DATA RECORDS: Begin

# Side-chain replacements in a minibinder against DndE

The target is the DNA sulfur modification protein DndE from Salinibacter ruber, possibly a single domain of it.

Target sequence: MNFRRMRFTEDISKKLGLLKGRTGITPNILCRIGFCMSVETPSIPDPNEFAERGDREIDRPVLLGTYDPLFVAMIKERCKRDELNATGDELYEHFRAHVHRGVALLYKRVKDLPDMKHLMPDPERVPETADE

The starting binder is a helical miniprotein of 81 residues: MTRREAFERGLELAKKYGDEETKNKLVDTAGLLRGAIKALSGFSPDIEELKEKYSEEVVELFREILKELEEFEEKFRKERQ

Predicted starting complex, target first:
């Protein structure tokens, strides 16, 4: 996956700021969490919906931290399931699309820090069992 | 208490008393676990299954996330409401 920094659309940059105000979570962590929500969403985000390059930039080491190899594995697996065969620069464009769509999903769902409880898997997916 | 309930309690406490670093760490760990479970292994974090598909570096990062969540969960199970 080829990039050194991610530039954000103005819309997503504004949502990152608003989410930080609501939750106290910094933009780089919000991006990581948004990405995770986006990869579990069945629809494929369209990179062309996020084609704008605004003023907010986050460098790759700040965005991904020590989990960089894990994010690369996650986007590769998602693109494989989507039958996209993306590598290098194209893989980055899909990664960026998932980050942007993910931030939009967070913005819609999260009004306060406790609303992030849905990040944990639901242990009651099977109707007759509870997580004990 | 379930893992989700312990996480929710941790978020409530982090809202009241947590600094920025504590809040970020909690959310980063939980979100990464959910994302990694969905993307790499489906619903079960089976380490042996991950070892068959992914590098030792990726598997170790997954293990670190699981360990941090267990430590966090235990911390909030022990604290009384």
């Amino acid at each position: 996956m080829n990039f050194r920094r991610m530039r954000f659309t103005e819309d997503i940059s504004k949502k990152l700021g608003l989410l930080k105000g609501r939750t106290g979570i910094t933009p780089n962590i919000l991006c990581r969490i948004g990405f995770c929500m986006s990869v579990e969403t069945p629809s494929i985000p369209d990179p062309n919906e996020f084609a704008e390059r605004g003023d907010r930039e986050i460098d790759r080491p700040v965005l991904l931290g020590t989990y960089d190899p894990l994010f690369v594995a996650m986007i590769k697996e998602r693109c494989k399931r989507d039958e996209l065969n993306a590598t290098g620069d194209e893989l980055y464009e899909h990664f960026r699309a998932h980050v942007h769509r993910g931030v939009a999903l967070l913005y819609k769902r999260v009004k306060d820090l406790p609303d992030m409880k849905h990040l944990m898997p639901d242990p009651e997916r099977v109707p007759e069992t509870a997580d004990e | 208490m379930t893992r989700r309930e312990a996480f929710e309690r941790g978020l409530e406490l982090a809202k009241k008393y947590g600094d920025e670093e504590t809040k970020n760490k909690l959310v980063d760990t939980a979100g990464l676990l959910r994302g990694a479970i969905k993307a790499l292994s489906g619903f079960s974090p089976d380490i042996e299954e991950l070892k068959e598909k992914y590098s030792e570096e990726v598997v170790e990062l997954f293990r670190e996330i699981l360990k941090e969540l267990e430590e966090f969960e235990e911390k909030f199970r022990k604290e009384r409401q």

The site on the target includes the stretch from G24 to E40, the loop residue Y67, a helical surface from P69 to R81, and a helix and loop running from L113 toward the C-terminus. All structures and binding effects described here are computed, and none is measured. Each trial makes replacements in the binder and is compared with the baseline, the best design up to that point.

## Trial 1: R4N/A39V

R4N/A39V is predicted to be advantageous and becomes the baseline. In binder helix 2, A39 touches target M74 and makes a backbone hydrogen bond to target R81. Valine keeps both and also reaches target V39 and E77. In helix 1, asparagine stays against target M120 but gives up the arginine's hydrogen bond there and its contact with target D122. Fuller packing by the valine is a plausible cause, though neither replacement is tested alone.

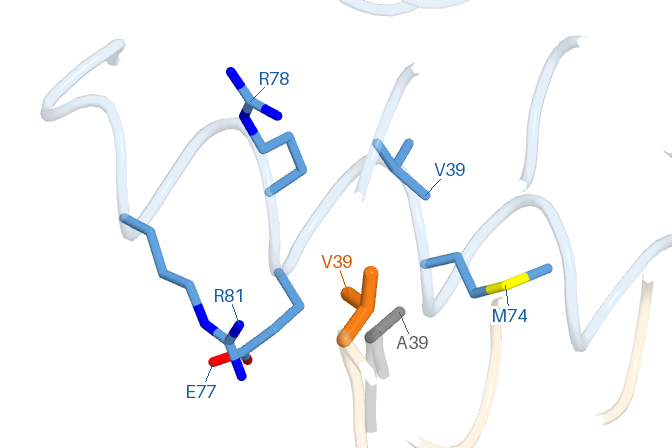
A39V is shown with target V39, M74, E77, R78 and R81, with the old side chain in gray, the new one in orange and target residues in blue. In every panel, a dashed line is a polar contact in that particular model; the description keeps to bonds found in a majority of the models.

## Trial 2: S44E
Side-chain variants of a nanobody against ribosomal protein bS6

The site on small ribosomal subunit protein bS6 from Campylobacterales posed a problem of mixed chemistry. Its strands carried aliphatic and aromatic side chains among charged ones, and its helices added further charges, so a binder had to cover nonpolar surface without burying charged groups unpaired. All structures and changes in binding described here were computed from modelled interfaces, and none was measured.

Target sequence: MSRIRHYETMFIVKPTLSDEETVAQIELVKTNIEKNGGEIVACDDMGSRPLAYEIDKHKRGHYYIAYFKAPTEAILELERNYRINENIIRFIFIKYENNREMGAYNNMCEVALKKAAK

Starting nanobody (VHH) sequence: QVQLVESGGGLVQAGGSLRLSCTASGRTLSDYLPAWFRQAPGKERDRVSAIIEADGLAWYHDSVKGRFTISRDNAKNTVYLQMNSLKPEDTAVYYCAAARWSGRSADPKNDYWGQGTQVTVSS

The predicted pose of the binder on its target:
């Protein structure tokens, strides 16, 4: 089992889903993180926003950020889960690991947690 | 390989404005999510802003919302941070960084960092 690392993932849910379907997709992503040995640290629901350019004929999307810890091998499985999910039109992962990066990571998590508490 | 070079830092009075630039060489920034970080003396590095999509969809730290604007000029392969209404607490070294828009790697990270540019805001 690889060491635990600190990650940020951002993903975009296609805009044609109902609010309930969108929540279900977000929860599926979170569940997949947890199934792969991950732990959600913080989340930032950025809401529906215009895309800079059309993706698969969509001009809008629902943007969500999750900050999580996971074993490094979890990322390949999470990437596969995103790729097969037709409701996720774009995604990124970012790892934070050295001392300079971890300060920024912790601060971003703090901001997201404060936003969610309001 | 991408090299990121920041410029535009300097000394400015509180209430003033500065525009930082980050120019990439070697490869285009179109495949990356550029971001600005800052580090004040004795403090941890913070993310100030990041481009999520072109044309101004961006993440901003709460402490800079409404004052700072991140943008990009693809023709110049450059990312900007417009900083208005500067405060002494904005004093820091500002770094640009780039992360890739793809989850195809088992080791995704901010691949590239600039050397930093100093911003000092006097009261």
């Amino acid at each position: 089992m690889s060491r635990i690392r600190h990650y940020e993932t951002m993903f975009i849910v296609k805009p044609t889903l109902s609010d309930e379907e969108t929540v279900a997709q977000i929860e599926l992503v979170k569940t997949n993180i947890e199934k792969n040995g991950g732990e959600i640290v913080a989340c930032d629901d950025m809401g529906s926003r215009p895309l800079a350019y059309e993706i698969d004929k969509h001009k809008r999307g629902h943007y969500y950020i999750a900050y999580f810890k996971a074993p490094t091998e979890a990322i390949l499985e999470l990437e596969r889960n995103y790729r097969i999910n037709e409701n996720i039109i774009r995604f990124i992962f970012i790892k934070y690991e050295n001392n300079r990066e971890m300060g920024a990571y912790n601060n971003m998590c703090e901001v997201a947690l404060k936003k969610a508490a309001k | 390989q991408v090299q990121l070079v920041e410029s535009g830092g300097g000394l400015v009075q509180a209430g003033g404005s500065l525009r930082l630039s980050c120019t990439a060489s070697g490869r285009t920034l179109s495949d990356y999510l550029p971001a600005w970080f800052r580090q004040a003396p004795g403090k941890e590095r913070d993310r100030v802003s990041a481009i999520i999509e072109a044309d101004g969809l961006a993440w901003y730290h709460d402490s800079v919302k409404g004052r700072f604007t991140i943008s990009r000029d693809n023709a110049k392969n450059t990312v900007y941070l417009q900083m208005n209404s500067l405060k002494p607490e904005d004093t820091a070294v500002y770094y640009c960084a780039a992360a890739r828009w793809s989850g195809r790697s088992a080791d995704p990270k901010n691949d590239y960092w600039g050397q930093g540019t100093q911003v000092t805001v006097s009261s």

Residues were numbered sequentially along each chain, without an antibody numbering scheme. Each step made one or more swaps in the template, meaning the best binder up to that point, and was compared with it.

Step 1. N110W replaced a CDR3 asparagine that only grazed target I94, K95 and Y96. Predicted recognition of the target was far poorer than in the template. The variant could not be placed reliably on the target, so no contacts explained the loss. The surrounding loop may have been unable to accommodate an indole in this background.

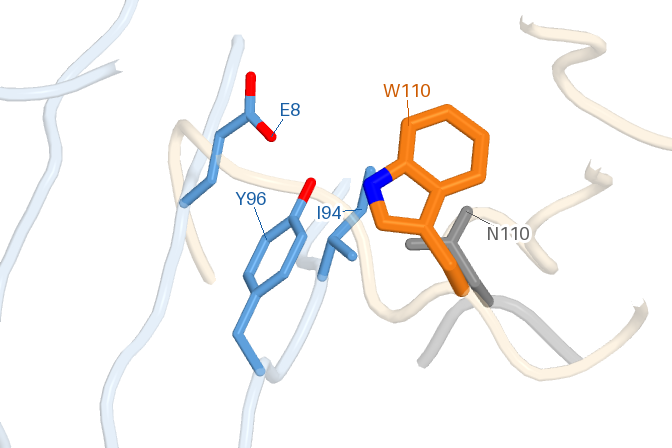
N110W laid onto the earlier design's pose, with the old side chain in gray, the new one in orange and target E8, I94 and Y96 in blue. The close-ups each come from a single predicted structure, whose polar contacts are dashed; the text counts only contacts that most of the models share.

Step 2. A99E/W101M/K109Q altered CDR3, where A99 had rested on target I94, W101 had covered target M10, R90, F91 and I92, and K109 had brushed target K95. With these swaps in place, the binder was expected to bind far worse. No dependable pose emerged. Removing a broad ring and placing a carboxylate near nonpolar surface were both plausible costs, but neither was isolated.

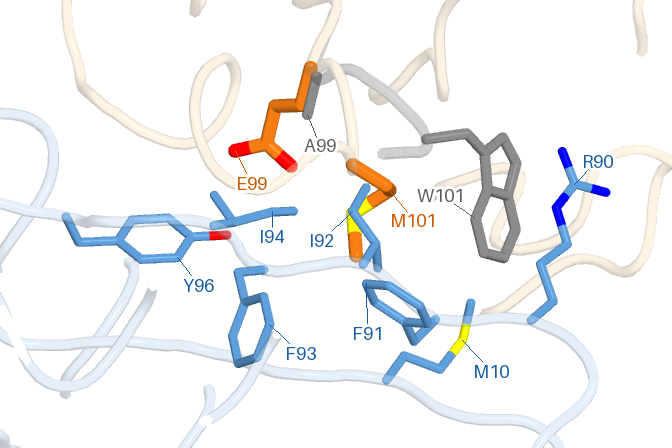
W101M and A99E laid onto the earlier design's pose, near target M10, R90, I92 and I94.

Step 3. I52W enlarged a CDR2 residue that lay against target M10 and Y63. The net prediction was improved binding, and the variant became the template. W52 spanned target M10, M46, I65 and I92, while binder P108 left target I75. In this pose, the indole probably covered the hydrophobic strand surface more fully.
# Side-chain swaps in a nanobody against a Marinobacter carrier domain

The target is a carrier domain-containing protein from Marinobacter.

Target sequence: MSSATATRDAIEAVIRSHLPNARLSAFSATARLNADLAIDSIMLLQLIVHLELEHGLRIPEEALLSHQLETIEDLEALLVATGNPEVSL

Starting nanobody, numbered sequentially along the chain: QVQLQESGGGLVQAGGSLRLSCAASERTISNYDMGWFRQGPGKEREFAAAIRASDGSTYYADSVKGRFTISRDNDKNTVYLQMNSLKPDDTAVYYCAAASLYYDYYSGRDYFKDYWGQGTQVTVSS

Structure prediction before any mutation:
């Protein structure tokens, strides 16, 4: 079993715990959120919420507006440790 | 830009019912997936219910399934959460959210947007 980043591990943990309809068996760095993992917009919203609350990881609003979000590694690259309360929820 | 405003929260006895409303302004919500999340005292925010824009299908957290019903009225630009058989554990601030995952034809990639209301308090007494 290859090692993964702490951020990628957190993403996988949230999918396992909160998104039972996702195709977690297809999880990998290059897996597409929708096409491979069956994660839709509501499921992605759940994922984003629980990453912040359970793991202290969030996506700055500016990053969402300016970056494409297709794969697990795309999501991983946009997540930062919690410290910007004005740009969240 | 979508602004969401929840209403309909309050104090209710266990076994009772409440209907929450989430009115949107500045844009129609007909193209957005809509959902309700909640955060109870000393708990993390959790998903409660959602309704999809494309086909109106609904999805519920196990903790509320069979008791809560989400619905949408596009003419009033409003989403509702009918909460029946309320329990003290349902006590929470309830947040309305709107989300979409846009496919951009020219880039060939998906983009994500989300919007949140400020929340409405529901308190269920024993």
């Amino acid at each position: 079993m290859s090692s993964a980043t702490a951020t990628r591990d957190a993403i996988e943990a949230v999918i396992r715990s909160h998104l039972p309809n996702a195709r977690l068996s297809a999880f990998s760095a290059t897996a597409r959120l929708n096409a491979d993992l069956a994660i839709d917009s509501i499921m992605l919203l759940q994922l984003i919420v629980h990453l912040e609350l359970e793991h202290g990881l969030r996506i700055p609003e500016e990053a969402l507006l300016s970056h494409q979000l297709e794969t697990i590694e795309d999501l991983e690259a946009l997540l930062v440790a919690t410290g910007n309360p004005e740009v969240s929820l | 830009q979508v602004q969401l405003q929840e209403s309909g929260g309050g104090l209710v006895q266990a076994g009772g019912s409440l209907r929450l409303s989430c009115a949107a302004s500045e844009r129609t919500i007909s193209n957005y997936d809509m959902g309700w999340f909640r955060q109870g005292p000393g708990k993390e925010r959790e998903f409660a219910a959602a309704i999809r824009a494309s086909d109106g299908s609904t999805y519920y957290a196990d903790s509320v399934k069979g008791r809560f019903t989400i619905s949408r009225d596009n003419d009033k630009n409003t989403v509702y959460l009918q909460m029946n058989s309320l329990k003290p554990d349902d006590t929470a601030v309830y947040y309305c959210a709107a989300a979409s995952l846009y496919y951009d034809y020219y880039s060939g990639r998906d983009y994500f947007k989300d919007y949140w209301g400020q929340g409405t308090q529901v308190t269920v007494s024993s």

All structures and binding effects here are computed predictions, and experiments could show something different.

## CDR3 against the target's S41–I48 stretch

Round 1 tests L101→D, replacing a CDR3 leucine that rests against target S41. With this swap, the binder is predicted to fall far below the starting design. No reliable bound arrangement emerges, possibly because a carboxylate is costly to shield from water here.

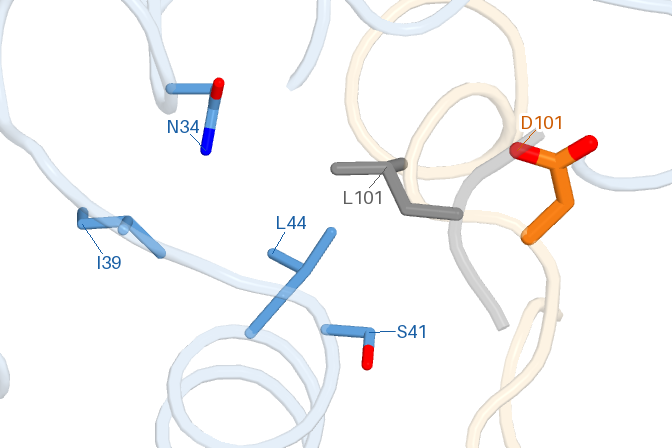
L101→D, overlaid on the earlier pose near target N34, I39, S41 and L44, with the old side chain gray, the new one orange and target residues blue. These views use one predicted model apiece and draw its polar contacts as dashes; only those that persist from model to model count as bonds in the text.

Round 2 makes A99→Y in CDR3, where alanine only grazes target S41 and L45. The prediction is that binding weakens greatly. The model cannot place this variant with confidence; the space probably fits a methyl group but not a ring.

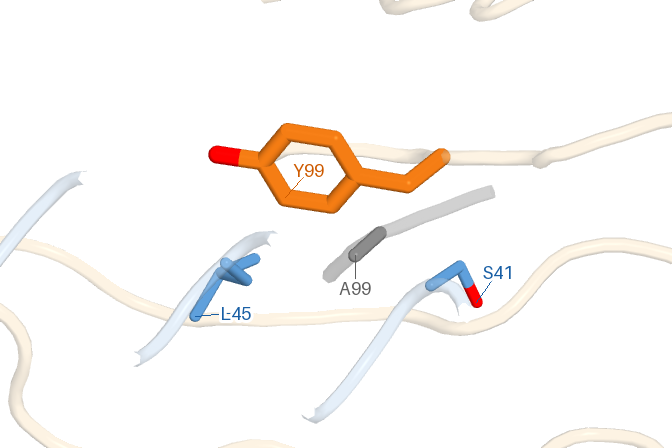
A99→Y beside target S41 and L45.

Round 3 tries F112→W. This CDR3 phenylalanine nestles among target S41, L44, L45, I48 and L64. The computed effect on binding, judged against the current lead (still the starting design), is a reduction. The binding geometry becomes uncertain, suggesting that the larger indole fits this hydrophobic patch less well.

DATA RECORDS: End

• [WHAT YOU NEED TO DO]:
Gather each line of the records holding the string "among".

• [THE COMPLETED TASK]:
The site on small ribosomal subunit protein bS6 from Campylobacterales posed a problem of mixed chemistry. Its strands carried aliphatic and aromatic side chains among charged ones, and its helices added further charges, so a binder had to cover nonpolar surface without burying charged groups unpaired. All structures and changes in binding described here were computed from modelled interfaces, and none was measured.
Round 3 tries F112→W. This CDR3 phenylalanine nestles among target S41, L44, L45, I48 and L64. The computed effect on binding, judged against the current lead (still the starting design), is a reduction. The binding geometry becomes uncertain, suggesting that the larger indole fits this hydrophobic patch less well.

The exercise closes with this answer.